In honor of Pinktober (Breast Cancer Awareness month), I am (re)sharing a blog entry that discusses how I felt when I learned of my breast cancer diagnosis on New Years’ Eve eve in 2016. I am dedicating this to all my pink sisters out there, whether they are survivors, currently fighting, or sadly, have lost their battle..

Originally posted here

Other than having MS, I’m generally a pretty healthy person. I seldom get sick because I’m so careful about how I live my life. I exercise, I eat well, and as my former students would attest to, I’m slightly germ-phobic. I don’t consider that a negative trait because I’m sure that’s how I remain healthy. But one thing I was told early in my journey with MS is that having one illness does not preclude me from getting others. It’s something I filed in the back of my head somewhere and have only recently discovered how true it is. 
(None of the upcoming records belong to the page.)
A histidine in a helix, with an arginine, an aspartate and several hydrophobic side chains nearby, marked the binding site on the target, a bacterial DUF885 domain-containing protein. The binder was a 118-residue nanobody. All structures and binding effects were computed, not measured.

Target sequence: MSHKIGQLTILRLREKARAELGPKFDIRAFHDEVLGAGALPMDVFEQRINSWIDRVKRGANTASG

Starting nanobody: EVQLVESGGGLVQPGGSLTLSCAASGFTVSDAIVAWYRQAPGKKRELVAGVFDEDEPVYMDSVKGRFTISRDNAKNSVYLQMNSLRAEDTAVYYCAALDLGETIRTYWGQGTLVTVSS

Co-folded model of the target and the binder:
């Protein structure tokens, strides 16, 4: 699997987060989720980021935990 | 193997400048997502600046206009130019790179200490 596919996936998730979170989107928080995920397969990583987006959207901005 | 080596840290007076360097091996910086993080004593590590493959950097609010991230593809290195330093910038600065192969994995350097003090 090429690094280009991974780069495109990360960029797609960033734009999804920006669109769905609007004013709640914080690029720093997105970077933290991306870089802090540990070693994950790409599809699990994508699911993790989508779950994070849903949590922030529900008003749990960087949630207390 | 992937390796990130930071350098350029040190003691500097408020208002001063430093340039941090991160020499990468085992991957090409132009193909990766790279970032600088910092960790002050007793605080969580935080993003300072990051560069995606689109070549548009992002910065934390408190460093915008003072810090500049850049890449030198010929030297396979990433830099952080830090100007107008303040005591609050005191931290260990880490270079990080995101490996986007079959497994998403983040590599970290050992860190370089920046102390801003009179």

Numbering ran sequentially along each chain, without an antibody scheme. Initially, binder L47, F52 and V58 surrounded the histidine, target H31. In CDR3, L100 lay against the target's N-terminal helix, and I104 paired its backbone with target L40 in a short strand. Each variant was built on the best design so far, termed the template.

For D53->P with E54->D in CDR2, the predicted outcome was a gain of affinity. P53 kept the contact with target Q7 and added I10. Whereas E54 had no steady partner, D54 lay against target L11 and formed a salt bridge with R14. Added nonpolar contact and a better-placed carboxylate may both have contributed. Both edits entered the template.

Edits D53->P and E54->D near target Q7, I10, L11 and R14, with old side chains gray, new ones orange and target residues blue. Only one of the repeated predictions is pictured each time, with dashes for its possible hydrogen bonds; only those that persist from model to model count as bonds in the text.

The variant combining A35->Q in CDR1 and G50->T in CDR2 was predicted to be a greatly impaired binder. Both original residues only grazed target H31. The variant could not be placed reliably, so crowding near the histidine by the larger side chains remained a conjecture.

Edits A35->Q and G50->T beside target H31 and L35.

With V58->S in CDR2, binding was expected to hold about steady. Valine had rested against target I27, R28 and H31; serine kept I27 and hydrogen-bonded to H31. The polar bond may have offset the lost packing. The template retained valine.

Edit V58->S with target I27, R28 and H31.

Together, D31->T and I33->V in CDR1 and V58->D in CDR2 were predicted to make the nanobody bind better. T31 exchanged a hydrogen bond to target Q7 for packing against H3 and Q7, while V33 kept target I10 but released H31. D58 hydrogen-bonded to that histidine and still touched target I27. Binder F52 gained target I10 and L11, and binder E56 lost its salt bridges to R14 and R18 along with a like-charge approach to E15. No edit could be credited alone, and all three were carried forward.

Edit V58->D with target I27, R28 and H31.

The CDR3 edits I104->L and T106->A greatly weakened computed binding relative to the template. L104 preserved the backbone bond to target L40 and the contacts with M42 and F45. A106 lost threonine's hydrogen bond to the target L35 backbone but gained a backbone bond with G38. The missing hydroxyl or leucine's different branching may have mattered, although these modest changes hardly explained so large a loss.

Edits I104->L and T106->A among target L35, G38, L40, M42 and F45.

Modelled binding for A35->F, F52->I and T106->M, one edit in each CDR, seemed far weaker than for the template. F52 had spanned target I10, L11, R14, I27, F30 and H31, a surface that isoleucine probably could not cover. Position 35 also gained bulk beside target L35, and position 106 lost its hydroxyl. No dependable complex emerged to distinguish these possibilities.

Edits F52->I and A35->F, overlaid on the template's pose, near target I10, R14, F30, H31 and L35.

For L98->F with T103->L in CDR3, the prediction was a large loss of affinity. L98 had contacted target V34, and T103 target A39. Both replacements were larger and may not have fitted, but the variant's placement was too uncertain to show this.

As a woman in her 40’s, I am always on top of my wellness visits with all of my doctors. After all, I am a rule girl. I do my full body check with my dermatologist every year, get an annual physical with my primary care physician, visit my ophthalmologist once a year, see my gynecologist annually, and, of course, I get my mammograms. I have had irregular readings on my mammograms in the past, which have always revealed nothing unusual upon repeat scans. 

So this year, when I was told that they would like to take some further imaging and ultrasound if necessary, I didn’t panic. Why would I? Offering full disclosure here, I have scar tissue from a breast reduction and being called for follow-up mammograms is not unusual under these circumstances. 
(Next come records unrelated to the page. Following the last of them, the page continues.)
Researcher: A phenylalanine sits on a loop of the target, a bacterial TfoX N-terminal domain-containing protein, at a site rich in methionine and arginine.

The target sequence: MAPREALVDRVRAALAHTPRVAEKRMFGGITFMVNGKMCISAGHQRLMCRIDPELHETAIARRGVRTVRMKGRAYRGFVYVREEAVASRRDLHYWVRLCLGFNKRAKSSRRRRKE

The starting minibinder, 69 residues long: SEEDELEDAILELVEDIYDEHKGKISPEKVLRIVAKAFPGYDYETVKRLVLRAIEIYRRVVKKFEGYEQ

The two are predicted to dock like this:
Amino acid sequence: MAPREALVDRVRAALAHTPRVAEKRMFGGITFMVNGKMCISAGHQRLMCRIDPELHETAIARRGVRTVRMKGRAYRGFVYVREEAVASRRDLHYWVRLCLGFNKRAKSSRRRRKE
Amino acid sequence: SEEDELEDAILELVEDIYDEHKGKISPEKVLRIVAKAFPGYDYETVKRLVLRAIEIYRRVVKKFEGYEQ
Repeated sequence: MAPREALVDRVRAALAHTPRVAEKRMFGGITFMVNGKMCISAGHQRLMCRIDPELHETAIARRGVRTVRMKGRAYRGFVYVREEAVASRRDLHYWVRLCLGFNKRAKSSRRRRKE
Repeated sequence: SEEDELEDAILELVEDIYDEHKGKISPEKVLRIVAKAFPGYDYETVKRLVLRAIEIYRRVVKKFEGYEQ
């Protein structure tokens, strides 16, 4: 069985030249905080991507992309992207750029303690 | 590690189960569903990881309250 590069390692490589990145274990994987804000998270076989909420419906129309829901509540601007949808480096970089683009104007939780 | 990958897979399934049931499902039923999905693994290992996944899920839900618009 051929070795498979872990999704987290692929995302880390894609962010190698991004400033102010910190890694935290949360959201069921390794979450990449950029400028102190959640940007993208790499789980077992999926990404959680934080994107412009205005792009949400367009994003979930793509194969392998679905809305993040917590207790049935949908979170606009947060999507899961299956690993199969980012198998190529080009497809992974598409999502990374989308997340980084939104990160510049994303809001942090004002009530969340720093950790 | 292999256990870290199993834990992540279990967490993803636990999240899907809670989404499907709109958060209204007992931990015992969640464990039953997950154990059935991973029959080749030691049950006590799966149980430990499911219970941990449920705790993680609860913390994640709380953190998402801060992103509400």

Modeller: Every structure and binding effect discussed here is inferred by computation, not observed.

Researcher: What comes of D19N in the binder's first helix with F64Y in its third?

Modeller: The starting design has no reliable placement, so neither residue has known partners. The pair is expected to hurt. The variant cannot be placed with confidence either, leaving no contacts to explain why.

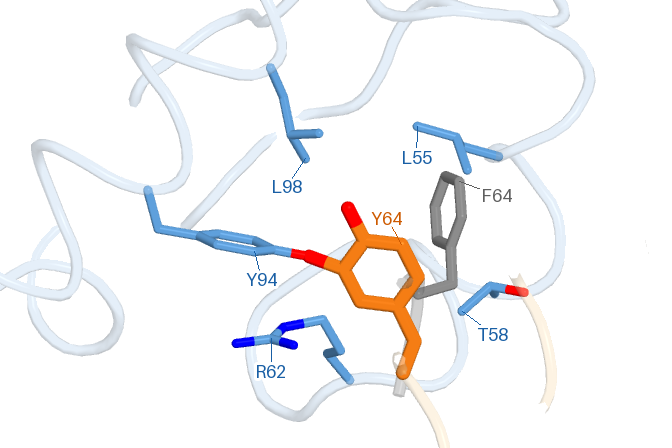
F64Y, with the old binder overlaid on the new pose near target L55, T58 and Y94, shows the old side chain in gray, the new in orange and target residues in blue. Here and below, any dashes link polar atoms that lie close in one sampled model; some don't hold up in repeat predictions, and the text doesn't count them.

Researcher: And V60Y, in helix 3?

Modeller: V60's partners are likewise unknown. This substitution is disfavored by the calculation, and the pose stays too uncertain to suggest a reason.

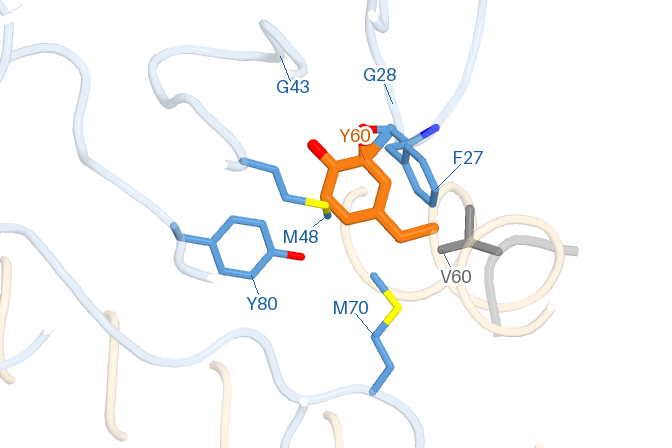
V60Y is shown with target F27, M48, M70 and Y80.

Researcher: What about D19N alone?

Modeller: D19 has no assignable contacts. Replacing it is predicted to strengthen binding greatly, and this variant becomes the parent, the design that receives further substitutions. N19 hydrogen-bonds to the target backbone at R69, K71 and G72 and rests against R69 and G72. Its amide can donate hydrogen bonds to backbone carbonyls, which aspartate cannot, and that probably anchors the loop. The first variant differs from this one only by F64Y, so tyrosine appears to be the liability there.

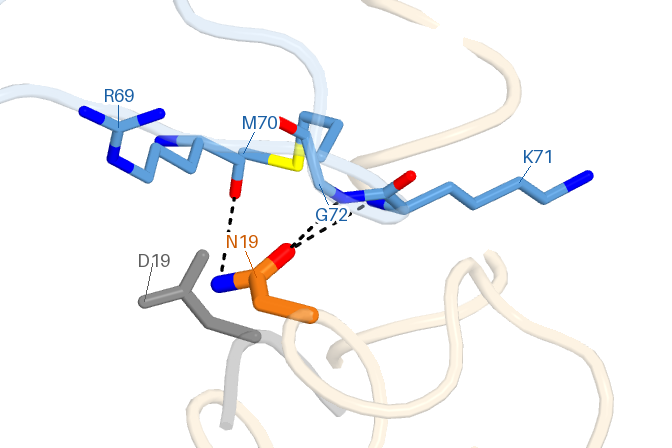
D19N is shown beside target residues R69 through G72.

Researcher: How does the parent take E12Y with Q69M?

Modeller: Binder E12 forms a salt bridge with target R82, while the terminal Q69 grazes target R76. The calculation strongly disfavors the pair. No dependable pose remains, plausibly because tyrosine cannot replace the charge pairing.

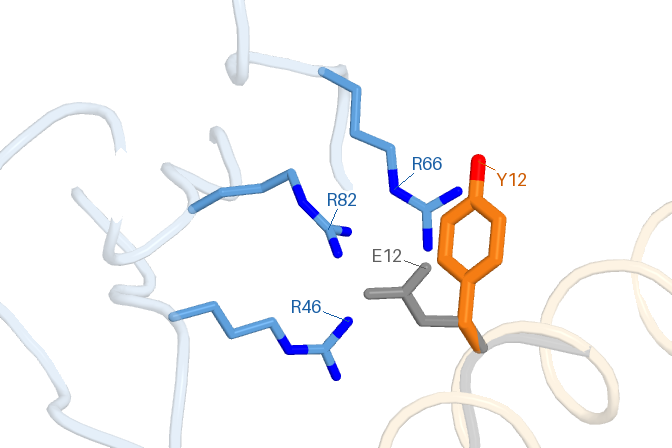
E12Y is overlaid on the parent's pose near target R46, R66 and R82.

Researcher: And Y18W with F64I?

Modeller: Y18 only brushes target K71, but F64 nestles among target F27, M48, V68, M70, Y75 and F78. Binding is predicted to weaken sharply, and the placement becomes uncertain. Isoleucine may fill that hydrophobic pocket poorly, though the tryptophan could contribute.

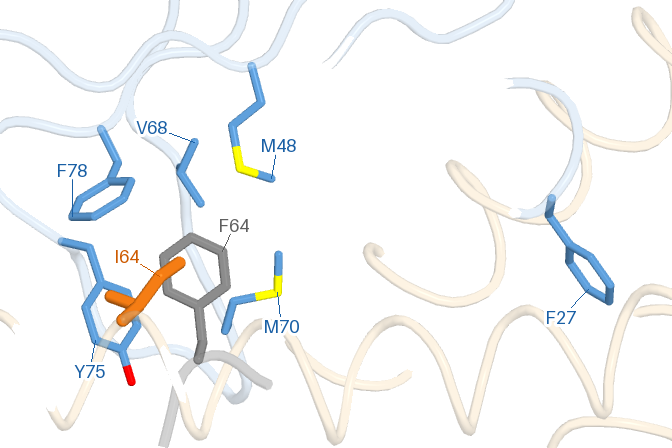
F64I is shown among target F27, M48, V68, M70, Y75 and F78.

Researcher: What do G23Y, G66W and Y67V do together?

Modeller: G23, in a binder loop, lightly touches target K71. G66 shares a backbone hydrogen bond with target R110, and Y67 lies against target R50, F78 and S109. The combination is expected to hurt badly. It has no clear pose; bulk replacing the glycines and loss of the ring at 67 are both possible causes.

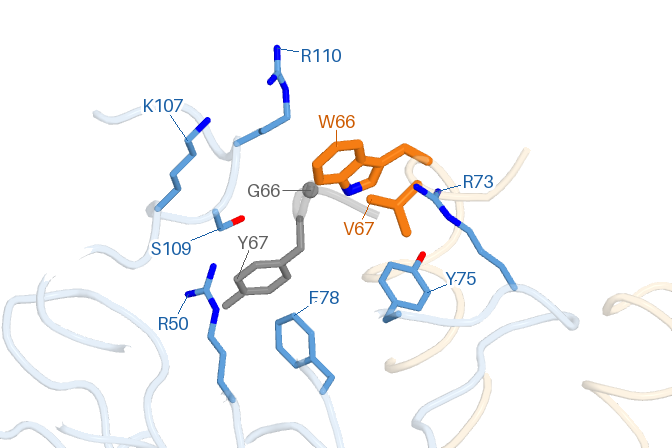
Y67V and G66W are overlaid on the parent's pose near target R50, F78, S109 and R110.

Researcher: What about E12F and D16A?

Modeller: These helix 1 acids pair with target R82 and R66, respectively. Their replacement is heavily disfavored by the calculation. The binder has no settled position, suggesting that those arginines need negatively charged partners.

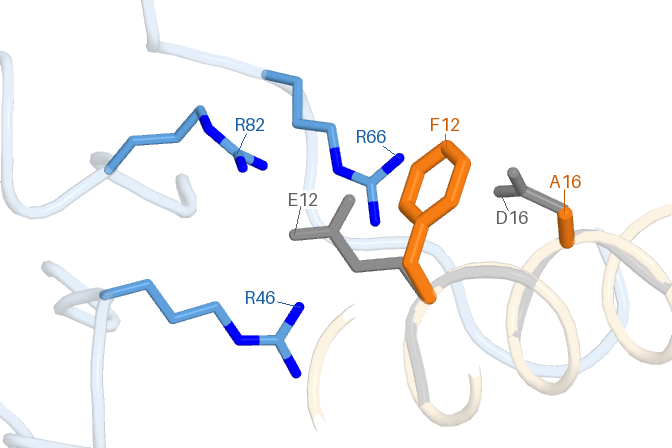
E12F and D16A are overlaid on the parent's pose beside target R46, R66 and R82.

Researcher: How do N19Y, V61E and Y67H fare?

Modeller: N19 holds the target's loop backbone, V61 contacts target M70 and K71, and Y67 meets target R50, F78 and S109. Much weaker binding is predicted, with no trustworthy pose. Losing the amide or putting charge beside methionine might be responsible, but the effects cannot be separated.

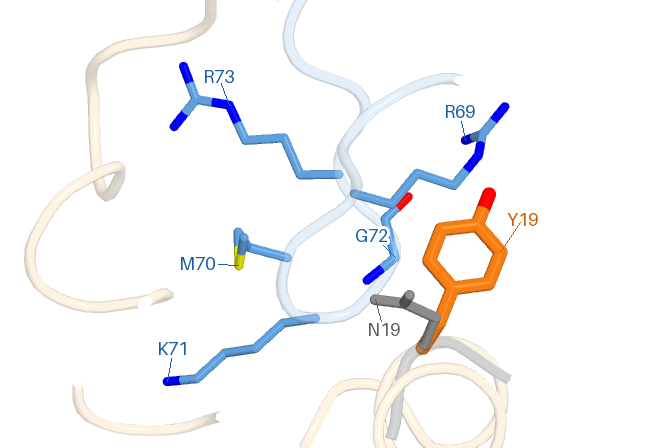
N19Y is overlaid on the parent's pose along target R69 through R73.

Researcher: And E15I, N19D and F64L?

This year, unlike past years, I was told that I should see a breast specialist because the mammogram and ultrasound revealed irregularities. I still didn’t panic because I’m so used to visiting doctors and specialists of all sorts, thanks to MS. When the doctor examined me, she didn’t feel anything but she did see what the radiologist had seen on the films from the mammogram as well as on the CD of my ultrasound. When she told me that I needed to have a stereotactic biopsy, I still didn’t panic. She explained that most likely it was nothing, and if it was anything, it was stage zero and very treatable. 

The moment of panic came when I walked in the room for this biopsy and saw the table that I was going to be lying down on during the procedure. (Think: operating table with a hole in it where I was to lie face down with the appropriate breast in the hole.) To be fair, it wasn’t scary at all, and the doctors and nurses did everything they could to make me feel as comfortable as possible. 

After the procedure, I was told that I would hear my results within 4-5 business days. The timing was tight because of the holiday falling smack dab in there. I debated with myself endlessly about whether it would be better to hear before New Year’s Eve or continue to not know anything until after the holidays. Ultimately the choice was not mine, and I got the call on the eve of New Year’s Eve. 

With my sister on one side of me and Bruce on the other, I sat and listened to words I never expected to hear: it’s cancer. I promptly scheduled an appointment with the breast specialist for her first available appointment in order to discuss the biopsy findings further and also to come up with the appropriate treatment plan. As of the publishing of this entry, that appointment has not yet happened. 

It’s a weird feeling to hear this kind of news. Scary, of course, but also relieved that I am a proactive patient and this has been caught early with a very positive prognosis. Still, I feel like I’m somehow living someone else’s life even though I know full well that having MS doesn’t guarantee me immunity from other illnesses. 

One thing I have never done is ask “why me?”, not referring to Multiple Sclerosis, and not in this situation either. The truth is, that I believe in the universe, no matter what it decides to dole out to me. By overcoming obstacles in our path, we are made stronger. When I was diagnosed with MS, I never questioned it, and my journey has brought me many gifts and my mission has become more and more clear the longer it has been a part of my life.

So here I am, starting the new year, ready to fight another fight. I’m not sure what the universe has in store for me, but I do know that I would not be given anything more than I can handle.  I also know that somewhere along this next part of my journey, my purpose will become apparent just as it always has in the past. 

The lesson for all of us here is the following: sulking, questioning, and negativity are all a waste of our precious energy. Instead, let’s use our energy in productive ways.  I, for one, propose a toast to all of us warriors out there, fighting to overcome whatever physical or emotional obstacles we are faced with. Grab a glass of lemonade (half-full, obviously), and be grateful for your blessings as well as your challenges, because both are a part of living a full and rewarding life. I’m looking ahead to the future, cancer and all, and I can’t even imagine how much stronger I will be next year at this time. Cheers!